Goal of the exercise
Using the data below, output a verbatim copy of the lines between the one holding "The pose shifted." and the one holding "## Trial 4: T50W", inclusive, without any pictures.

** Opening Input for this task block **

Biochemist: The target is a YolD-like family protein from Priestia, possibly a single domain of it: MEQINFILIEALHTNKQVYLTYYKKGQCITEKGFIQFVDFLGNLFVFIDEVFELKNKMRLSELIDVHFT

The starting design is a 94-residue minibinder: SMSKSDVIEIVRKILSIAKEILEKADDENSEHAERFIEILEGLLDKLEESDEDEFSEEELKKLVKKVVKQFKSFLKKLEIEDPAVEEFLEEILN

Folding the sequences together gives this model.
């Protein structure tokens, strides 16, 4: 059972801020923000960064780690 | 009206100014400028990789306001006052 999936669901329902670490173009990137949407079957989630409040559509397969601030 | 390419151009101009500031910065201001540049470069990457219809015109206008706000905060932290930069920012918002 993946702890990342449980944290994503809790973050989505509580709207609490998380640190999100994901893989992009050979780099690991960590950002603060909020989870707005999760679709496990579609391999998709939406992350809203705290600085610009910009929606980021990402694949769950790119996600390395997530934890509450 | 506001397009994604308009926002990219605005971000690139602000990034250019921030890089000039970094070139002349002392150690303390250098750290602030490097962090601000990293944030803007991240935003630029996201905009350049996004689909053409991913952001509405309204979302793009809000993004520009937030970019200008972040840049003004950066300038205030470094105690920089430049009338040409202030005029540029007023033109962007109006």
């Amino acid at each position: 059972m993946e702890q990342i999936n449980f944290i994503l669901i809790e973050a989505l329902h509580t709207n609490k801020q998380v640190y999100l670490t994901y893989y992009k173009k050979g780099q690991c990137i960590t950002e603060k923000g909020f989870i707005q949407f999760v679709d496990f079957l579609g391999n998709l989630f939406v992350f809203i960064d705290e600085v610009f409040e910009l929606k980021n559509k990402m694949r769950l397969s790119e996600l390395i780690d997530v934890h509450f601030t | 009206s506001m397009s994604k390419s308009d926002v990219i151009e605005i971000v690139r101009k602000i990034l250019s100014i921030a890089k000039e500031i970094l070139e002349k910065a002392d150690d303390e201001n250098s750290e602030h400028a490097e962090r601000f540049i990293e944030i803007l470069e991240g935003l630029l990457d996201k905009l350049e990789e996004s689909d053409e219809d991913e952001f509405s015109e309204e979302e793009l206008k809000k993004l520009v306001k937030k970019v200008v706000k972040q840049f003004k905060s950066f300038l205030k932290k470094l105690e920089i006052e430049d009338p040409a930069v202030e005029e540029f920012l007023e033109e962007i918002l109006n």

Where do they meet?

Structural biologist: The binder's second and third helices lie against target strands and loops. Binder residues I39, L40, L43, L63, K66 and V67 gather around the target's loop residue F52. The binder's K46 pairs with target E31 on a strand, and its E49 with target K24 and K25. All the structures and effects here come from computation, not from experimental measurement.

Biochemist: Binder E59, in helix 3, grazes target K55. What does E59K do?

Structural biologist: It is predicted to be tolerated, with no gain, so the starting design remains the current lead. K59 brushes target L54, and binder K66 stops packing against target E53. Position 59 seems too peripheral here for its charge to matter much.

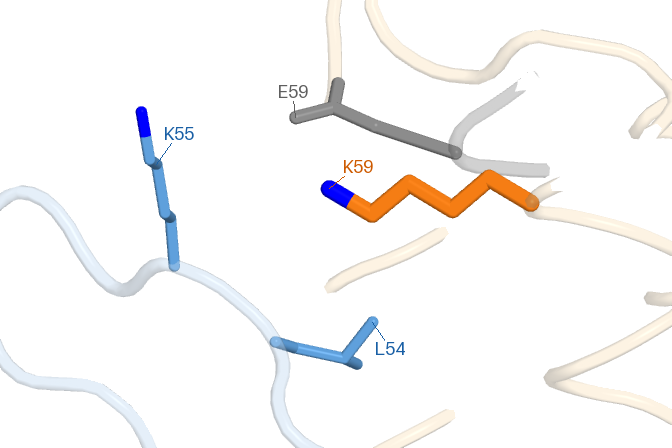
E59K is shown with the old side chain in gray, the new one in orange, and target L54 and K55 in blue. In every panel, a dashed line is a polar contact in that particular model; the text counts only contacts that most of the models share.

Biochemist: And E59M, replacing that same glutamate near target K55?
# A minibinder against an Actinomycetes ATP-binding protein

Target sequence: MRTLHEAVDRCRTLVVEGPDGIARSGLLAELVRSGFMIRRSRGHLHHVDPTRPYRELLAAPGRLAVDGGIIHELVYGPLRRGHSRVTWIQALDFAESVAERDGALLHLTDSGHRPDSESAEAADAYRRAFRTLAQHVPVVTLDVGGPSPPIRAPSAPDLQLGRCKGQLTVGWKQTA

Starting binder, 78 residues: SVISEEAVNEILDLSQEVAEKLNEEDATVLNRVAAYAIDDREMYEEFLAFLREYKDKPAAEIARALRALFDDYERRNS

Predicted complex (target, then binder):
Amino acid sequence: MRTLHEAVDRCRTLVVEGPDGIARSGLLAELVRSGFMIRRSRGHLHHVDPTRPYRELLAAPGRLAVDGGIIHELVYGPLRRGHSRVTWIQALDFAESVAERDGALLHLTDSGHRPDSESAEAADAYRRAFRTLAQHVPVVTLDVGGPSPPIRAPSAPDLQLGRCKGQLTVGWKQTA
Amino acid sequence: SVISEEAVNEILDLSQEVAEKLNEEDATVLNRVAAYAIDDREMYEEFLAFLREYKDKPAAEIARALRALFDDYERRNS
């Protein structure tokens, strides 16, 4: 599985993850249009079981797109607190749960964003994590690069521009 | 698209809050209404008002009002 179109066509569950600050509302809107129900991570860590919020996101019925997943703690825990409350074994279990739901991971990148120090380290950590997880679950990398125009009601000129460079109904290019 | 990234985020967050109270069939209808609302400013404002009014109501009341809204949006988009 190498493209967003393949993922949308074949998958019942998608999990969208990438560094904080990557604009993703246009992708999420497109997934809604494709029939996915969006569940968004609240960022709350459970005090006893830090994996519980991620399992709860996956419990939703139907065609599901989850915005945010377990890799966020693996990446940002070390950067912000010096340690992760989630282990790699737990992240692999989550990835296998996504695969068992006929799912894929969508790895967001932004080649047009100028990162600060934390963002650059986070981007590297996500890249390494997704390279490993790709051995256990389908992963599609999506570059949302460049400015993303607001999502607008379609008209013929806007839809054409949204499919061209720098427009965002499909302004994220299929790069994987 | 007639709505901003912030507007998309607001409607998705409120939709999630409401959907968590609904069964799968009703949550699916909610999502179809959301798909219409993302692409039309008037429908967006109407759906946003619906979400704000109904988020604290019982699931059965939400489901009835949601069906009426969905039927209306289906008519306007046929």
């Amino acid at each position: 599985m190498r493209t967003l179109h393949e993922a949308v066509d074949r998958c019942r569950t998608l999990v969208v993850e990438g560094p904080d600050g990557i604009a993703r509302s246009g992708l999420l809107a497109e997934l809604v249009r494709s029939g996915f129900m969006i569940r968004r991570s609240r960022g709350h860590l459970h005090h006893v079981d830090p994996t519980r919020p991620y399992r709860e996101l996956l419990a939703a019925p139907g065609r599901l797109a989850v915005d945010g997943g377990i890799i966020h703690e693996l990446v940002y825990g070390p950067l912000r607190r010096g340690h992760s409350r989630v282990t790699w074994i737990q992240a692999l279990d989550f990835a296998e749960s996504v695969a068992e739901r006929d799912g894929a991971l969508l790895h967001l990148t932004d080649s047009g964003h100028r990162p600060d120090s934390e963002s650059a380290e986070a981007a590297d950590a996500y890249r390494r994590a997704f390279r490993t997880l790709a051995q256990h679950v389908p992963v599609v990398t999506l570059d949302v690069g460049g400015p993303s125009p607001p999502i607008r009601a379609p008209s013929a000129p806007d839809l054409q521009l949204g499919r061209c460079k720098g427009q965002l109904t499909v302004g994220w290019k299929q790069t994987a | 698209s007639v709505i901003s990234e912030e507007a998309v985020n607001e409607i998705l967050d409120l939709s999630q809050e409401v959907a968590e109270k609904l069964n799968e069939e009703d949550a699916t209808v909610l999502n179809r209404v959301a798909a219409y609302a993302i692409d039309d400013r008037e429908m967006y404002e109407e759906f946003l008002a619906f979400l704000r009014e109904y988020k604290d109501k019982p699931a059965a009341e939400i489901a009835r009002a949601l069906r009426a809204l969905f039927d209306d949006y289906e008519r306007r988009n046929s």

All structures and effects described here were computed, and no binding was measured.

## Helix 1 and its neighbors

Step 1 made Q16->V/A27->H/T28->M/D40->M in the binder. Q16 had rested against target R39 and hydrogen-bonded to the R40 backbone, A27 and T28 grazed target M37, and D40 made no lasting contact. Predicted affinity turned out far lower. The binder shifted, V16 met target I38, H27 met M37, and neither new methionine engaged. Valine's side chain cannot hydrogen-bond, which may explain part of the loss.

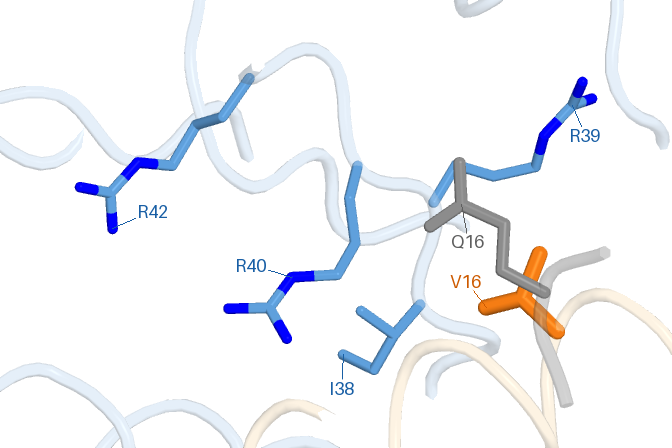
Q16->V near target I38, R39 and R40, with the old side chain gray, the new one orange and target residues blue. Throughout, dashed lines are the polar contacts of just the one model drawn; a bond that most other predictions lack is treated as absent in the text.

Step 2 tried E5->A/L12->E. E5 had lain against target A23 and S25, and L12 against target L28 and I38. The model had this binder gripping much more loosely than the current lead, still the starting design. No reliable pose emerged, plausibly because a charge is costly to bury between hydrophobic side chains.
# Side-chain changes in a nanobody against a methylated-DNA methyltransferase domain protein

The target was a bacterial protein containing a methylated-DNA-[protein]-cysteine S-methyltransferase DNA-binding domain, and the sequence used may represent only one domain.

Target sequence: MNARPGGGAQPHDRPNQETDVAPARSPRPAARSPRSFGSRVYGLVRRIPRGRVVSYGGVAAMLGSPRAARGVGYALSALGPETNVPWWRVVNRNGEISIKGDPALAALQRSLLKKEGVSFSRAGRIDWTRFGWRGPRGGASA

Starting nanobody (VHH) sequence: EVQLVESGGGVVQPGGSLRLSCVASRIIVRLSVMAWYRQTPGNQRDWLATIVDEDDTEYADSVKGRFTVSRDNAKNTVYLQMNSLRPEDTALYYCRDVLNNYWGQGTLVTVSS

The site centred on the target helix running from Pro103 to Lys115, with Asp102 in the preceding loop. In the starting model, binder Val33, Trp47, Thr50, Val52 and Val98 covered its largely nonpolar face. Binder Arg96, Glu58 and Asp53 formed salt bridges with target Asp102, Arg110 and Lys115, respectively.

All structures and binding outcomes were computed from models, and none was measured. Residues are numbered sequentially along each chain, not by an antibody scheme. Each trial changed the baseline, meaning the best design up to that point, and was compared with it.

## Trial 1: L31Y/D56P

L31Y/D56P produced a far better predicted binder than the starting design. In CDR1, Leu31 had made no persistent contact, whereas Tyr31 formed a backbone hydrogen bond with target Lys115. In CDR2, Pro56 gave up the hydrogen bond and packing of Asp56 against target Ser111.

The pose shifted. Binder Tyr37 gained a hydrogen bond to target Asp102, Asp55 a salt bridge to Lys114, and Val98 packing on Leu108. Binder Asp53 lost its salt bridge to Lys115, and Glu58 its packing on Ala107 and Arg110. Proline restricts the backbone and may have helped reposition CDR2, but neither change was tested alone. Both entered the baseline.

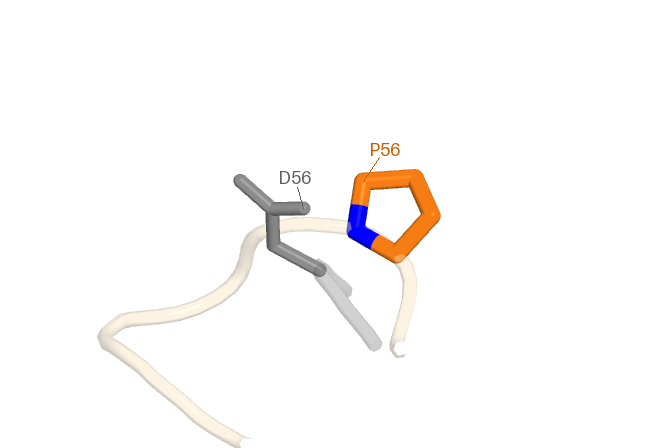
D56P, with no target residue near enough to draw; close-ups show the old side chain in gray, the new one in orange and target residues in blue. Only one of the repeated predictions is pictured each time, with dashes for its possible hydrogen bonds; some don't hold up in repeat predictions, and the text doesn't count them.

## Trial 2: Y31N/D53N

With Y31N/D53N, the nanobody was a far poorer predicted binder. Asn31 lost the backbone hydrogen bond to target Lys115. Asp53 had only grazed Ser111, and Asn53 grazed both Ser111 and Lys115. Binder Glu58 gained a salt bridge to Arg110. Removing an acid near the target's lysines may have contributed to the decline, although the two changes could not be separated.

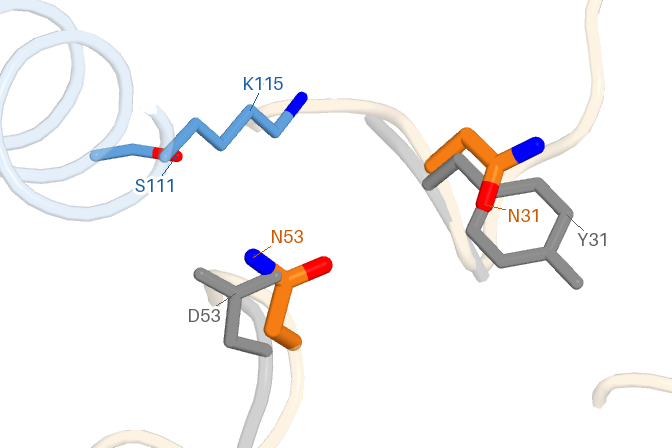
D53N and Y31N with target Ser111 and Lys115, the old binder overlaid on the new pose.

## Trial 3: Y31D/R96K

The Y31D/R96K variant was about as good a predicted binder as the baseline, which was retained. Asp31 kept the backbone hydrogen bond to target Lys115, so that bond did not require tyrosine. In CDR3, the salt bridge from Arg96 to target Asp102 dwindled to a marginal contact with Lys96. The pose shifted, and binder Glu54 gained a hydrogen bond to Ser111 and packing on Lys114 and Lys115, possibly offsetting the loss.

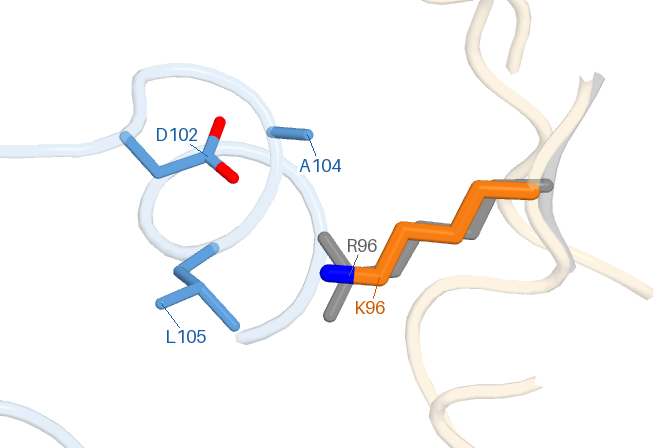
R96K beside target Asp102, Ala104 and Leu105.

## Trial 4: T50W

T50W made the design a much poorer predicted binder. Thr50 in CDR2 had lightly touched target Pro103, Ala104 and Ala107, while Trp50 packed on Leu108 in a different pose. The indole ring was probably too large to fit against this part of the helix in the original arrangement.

** Closing Input for this task block **

Response for this exercise
The pose shifted. Binder Tyr37 gained a hydrogen bond to target Asp102, Asp55 a salt bridge to Lys114, and Val98 packing on Leu108. Binder Asp53 lost its salt bridge to Lys115, and Glu58 its packing on Ala107 and Arg110. Proline restricts the backbone and may have helped reposition CDR2, but neither change was tested alone. Both entered the baseline.

D56P, with no target residue near enough to draw; close-ups show the old side chain in gray, the new one in orange and target residues in blue. Only one of the repeated predictions is pictured each time, with dashes for its possible hydrogen bonds; some don't hold up in repeat predictions, and the text doesn't count them.

## Trial 2: Y31N/D53N

With Y31N/D53N, the nanobody was a far poorer predicted binder. Asn31 lost the backbone hydrogen bond to target Lys115. Asp53 had only grazed Ser111, and Asn53 grazed both Ser111 and Lys115. Binder Glu58 gained a salt bridge to Arg110. Removing an acid near the target's lysines may have contributed to the decline, although the two changes could not be separated.

D53N and Y31N with target Ser111 and Lys115, the old binder overlaid on the new pose.

## Trial 3: Y31D/R96K

The Y31D/R96K variant was about as good a predicted binder as the baseline, which was retained. Asp31 kept the backbone hydrogen bond to target Lys115, so that bond did not require tyrosine. In CDR3, the salt bridge from Arg96 to target Asp102 dwindled to a marginal contact with Lys96. The pose shifted, and binder Glu54 gained a hydrogen bond to Ser111 and packing on Lys114 and Lys115, possibly offsetting the loss.

R96K beside target Asp102, Ala104 and Leu105.

## Trial 4: T50W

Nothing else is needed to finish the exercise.